Ed Miliband's announcement that a Labour government would "end the exploitation" of zero hours contracts was probably more significant for where he made it than for the content itself.
In fact, there was some disappointment from unions and others at the cautious nature of his proposal that, after 12 months regular work an employee should be entitled to a proper contract. His original idea had been for a 12 week cut off.
And it was hard to escape the feeling the announcement had been rushed out to try and regain some political momentum as the economic recovery continued to boost David Cameron, and for fear the government might reveal their own policy on the issue first.
There were also suspicions Miliband had decided to listen to business bosses who he has alienated of late and water down his proposals.
But it was the fact this policy was unveiled as the shadow cabinet visited Scotland that was the more significant factor.
Labour has come under attack for not engaging enough in the anti-independence "Better Together" campaign, which is currently losing ground to the SNP's Alex Salmond.
The latest "poll of polls" for The Independent newspaper, by John Curtice of Strathclyde University, shows the number of Scots backing independence has risen from 38% to 44% since February last year, while the "No" camp has seen its support drop from 62% to 56%.
Observers in Scotland believe this narrowing was inevitable as voters began to focus on the arguments, but many believe the gap will start to widen again as polling day in September approaches and minds are focused. Still, Labour feels the need to up its game.
But there is a difficult history for Labour in Scotland, whose politics it dominated for decades. It was finally ousted by Salmond's forces in 2007 after Tony Blair introduced devolution, partly because it was seen as the establishment party.

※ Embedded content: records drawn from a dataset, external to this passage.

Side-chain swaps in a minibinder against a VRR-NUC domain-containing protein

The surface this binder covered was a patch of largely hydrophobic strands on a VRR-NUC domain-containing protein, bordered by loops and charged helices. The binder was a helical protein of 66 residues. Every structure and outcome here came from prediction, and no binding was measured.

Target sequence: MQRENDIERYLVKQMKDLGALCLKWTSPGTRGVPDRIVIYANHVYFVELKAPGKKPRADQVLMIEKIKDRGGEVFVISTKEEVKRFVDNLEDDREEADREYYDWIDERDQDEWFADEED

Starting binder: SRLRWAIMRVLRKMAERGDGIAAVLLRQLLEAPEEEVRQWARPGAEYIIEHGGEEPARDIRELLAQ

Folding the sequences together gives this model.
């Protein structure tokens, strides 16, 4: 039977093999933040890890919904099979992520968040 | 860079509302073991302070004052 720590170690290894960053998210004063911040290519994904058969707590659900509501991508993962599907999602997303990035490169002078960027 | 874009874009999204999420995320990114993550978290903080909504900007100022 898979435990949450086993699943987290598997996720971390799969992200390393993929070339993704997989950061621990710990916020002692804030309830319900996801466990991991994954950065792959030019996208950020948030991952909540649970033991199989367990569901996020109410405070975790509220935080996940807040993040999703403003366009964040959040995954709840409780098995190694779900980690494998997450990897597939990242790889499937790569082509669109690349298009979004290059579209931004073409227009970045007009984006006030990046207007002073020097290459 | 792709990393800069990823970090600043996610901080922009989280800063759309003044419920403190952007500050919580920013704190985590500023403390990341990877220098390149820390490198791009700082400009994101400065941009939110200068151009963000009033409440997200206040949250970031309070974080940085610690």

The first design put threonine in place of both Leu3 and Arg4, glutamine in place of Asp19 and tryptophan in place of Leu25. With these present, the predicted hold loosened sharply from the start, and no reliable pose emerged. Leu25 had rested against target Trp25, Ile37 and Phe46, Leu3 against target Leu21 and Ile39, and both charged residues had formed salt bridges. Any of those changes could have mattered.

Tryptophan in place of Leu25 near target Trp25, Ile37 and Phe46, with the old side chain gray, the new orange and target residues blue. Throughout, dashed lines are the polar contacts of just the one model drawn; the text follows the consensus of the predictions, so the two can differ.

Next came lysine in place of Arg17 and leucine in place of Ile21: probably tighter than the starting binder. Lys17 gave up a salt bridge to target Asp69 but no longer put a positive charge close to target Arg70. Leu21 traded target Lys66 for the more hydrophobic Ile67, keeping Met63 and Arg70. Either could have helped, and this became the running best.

But it is still the only party that can effectively take on the SNP and it was noted that Salmond recently made a direct plea to Labour supporters to put aside their political loyalties and vote "Yes" in the referendum on the basis it was not a vote for his party.
A "No" vote is important for Miliband because, without Scottish Labour MPs, the party would find it difficult to win a majority in Westminster. Although talk that separation would guarantee the Tories permanent power in the rest of the country is overblown – Tony Blair didn't need Scotland.
The first sign of Labour upping its game north of the border came when former prime minister Gordon Brown, a hugely-respected figure in Scotland, joined the campaign. Now, by taking his shadow cabinet to Glasgow, Miliband is further beefing it up.
A large part of Miliband's pitch was to tackle the notion that independence was the best way for Scotland to avoid Tory rule from Westminster, insisting he believed there was a real chance Labour would win in 2015.
A Labour government in Westminster would be the best way to ensure social justice and fairness at work was spread across the country, something that would be more difficult if the UK was split, he said.
"The reason the SNP has nothing to say about ending zero-hours contracts is simple. They know that if Scotland left the UK it would be harder to end them either here or in what is left of the UK.
"If we had a border running between Scotland and the rest of the UK, governments on both sides would be under intense pressure from powerful interests to undercut the other by lowering tax rates for the richest or worsen wages for everyone else," he said.
"By working together we can ensure that the Tory Government in Westminster is just for one more Christmas," he added.
That is a powerful message in Scotland, but the down side of making his zero hours announcement alongside an intervention in the independence campaign, however, was that the two messages were in danger of tripping over each other with both losing some of their impact.